When I was searching for link to that old analog MPPT design, I ran across a number of Linear Technology design notes and parts which implement the very thing that was originally asked about.  Now they refer to it as Maximum Power Point Control (MPPC) instead of Maximum Power Point Tracking (MPPT) to distinguish the two techniques but there is some confusion because their early data sheets refer to it as MPPT for reasons that they explain:

http://www.linear.com/solutions/4545

[T3sl4co1l]

Ok, so they call "MPPC" the "hold it at a constant voltage" thing -- I wouldn't call that maximum anything, since it has little bearing on the power from a general source, but happens to be close for this one.

Full MPPT periodically sweeps the operating point, which is much more in-depth than the dithering method which is a sub-part of it.  The circuit linked earlier, with an oscillator and analog switches, implements the dither.  The operation is simple: a periodic perturbation (of an even wave, like a sine, or 50% duty square wave) is superimposed on the average operating point; the difference from average is synchronously detected with switches, and amplified with an error amplifier.  To detect power, thermally matched transistor junctions are used as log converters; an exp converter is not necessary because max(log(P)) is the same as max(P), because log is a one-to-one function (also, since all that's important is the difference, offsets due to absolute temperature are not important, so it's fine as long as the transistors are matched thermally).

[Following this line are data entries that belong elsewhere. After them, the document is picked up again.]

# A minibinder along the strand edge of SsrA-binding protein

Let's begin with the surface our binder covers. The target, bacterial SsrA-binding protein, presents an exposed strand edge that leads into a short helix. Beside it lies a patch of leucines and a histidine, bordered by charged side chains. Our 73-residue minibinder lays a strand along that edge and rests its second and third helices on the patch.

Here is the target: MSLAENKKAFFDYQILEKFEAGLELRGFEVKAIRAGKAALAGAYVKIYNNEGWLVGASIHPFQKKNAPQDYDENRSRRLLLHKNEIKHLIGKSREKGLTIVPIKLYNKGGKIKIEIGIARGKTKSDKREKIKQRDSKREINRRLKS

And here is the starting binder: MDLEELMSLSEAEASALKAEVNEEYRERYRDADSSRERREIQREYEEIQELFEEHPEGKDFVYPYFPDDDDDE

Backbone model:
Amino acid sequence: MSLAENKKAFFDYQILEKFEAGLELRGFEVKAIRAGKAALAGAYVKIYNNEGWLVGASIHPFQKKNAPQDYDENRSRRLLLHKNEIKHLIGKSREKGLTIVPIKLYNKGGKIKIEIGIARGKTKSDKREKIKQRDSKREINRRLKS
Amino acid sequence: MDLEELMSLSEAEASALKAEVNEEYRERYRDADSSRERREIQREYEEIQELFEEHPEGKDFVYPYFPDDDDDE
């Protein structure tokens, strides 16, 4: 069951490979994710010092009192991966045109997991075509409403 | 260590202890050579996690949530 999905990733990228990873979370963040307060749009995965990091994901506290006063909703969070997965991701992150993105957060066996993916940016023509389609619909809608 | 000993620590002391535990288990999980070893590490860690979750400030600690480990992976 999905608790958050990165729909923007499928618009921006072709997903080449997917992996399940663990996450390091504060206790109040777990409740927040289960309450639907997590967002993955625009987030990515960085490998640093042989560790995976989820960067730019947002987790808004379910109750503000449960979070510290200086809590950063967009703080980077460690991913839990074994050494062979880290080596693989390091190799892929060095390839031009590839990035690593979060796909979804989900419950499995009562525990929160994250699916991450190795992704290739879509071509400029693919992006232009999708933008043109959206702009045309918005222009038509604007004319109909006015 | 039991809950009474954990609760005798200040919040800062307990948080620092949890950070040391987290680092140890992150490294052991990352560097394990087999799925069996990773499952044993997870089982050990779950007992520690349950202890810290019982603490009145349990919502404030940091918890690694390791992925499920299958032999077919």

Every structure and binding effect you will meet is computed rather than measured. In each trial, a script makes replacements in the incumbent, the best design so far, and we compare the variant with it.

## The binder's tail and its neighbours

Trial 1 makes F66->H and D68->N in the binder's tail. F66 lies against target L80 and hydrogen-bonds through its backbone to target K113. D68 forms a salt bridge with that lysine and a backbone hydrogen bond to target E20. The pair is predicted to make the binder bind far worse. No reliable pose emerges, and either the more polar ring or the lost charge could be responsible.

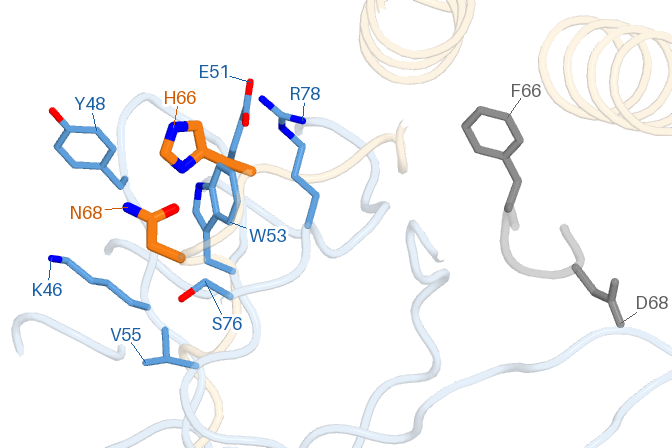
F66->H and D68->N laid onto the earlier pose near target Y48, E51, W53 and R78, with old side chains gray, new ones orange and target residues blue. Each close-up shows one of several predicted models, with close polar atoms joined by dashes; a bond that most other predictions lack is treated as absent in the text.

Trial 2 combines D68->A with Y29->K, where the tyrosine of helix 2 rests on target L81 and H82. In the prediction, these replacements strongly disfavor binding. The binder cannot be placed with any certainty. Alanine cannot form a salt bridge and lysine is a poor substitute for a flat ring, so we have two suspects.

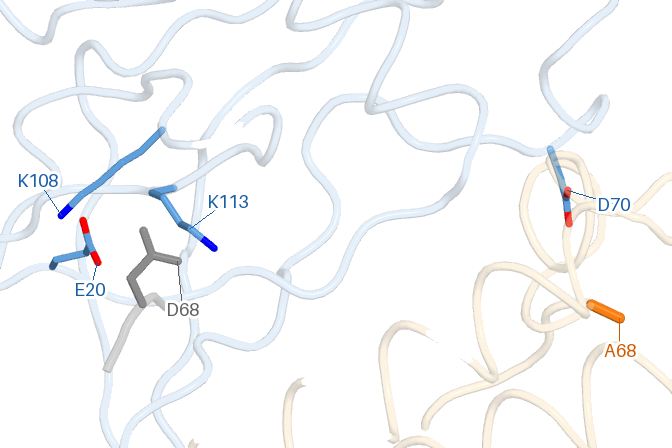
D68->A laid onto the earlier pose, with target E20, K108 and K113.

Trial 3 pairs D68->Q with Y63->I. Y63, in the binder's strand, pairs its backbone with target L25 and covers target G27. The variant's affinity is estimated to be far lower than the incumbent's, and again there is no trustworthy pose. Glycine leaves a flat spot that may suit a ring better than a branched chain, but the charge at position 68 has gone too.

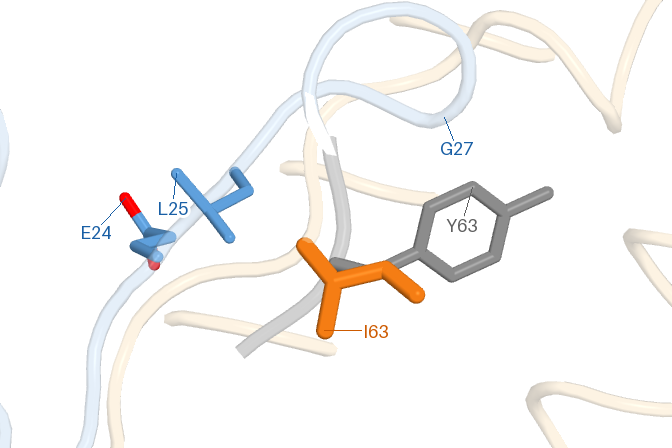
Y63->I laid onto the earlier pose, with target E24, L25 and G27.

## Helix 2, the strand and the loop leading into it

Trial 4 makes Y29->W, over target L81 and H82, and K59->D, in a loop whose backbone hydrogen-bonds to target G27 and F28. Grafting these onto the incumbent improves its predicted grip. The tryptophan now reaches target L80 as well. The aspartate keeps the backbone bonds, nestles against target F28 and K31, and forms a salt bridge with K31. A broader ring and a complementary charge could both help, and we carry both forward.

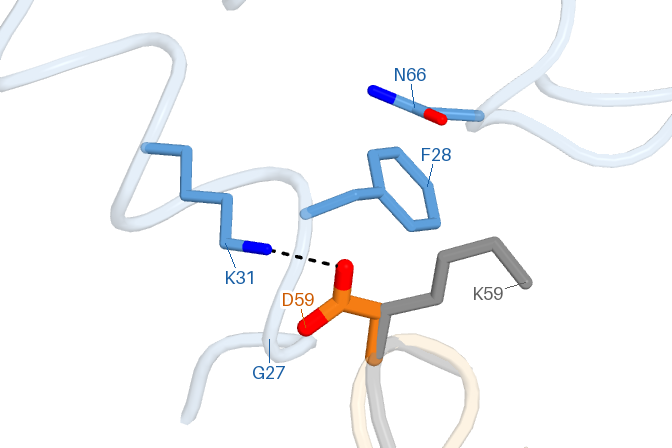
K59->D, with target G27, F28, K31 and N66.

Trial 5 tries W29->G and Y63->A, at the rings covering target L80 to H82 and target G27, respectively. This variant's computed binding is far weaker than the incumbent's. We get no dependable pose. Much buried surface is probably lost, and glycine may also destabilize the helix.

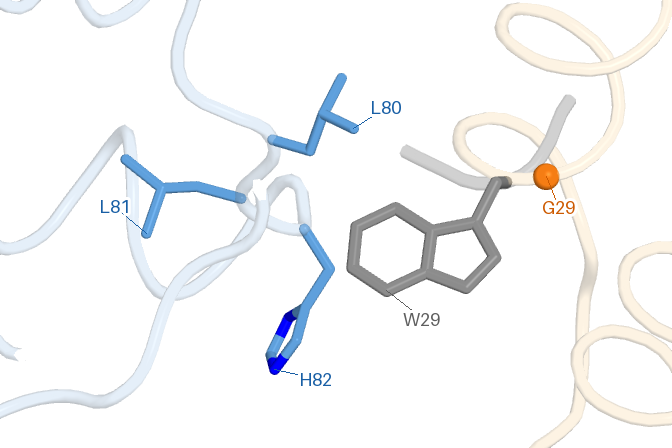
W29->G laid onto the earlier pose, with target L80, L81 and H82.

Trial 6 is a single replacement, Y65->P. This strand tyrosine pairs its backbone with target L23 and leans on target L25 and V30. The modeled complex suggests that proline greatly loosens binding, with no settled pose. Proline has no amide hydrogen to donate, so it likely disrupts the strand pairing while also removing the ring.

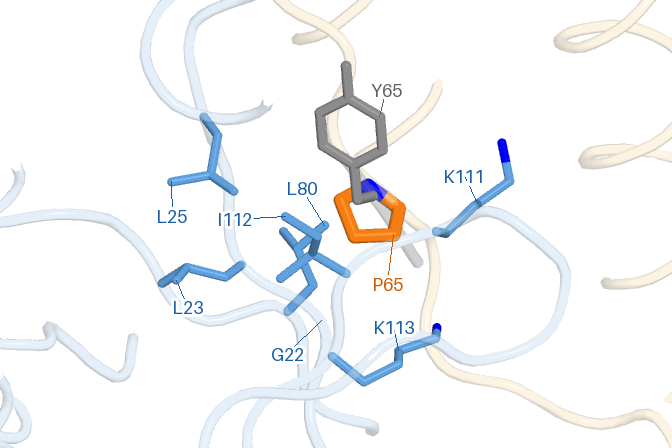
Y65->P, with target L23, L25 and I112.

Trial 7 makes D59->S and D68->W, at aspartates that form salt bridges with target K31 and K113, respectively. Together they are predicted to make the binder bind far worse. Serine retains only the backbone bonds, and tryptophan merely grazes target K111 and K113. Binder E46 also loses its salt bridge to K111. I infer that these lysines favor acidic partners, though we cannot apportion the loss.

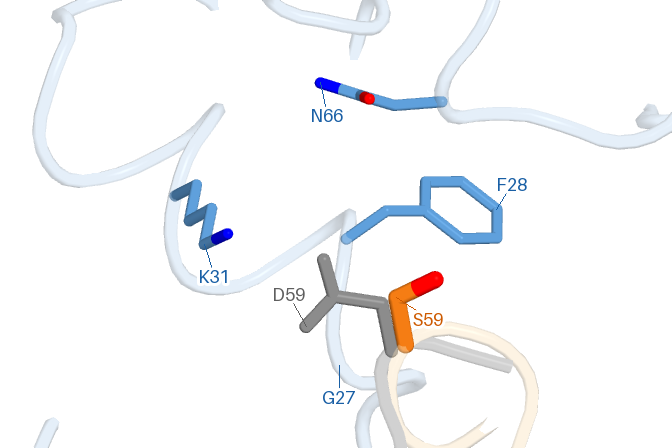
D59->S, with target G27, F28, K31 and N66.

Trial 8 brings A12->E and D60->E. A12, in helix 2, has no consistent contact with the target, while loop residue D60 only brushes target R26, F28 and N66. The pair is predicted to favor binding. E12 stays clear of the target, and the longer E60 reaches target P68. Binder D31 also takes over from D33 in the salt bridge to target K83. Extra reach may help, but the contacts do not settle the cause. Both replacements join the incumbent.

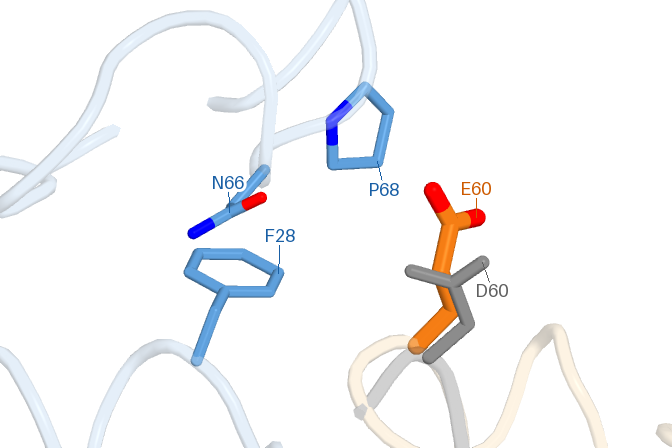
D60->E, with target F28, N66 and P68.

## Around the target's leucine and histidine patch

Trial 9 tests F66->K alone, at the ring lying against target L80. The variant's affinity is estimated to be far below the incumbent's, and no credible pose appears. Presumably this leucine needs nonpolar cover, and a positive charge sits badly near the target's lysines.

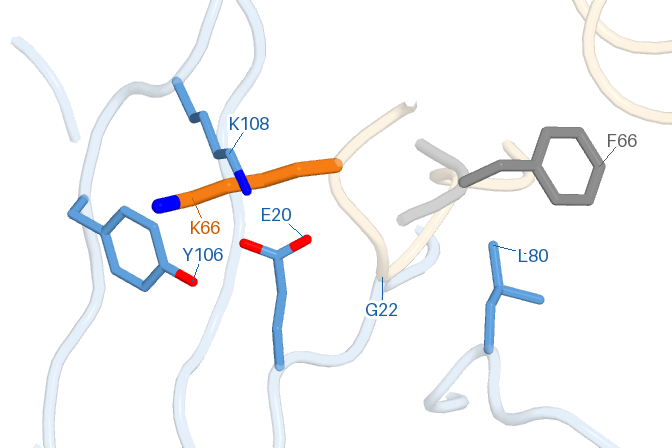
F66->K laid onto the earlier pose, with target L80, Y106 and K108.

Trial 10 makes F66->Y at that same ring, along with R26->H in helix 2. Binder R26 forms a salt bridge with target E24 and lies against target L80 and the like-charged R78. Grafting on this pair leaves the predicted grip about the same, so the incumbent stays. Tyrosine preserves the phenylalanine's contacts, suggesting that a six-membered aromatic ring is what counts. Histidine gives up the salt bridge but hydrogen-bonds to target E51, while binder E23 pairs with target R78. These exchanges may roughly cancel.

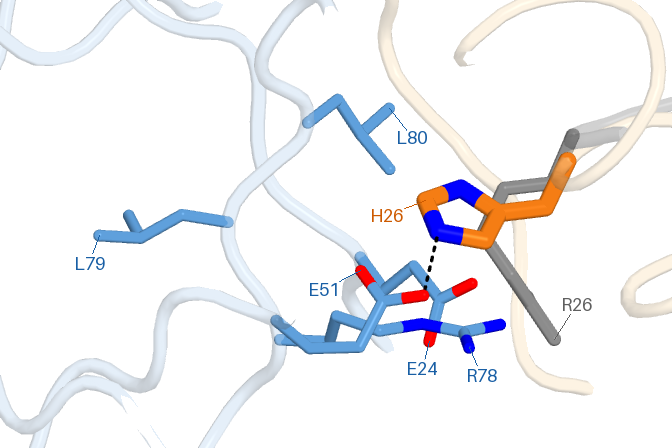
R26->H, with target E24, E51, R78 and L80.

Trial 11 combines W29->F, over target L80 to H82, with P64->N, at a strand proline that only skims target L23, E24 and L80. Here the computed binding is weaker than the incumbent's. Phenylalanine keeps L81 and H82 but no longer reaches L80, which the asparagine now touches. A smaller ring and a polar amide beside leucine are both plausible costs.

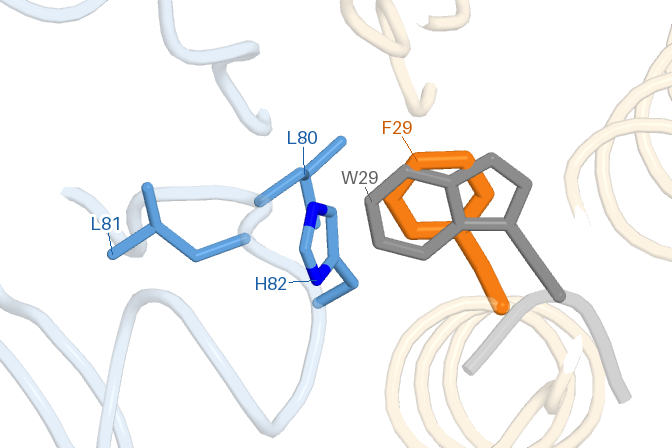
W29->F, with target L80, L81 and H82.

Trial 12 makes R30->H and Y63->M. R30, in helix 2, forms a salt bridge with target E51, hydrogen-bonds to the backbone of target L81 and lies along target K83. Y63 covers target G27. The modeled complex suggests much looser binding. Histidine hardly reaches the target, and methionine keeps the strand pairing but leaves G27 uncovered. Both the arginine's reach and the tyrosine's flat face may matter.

It's not complex, it's just another error amp wrapped around the existing system, and with some signal conditioning to generate that error.

Tim

[daveatol]

You could use a standard DC-DC converter IC, which is regulating its output loop to your max battery voltage, then add a transistor to reduce the voltage on the FB pin when the input voltage is over 16V.

[David Hess]

Ok, so they call "MPPC" the "hold it at a constant voltage" thing -- I wouldn't call that maximum anything, since it has little bearing on the power from a general source, but happens to be close for this one.

LT has an explanation for the confusion which amounts to, "We did not know what to call it and at the time nobody else did either.  Sorry about that."  I really like them for admitting it.

I never noticed the constant input voltage design until this discussion.

Full MPPT periodically sweeps the operating point, which is much more in-depth than the dithering method which is a sub-part of it.  The circuit linked earlier, with an oscillator and analog switches, implements the dither.  The operation is simple: a periodic perturbation (of an even wave, like a sine, or 50% duty square wave) is superimposed on the average operating point; the difference from average is synchronously detected with switches, and amplified with an error amplifier.

I have always referred to the dithering method as MPPT since it does track a maximum power point.  It is just that with some pathological cases, there is more than one point to track and it may find the wrong one.

To detect power, thermally matched transistor junctions are used as log converters; an exp converter is not necessary because max(log(P)) is the same as max(P), because log is a one-to-one function (also, since all that's important is the difference, offsets due to absolute temperature are not important, so it's fine as long as the transistors are matched thermally).

That was clever of them.  The other simpler design I saw just tracked the output current since the battery presents a roughly constant voltage load.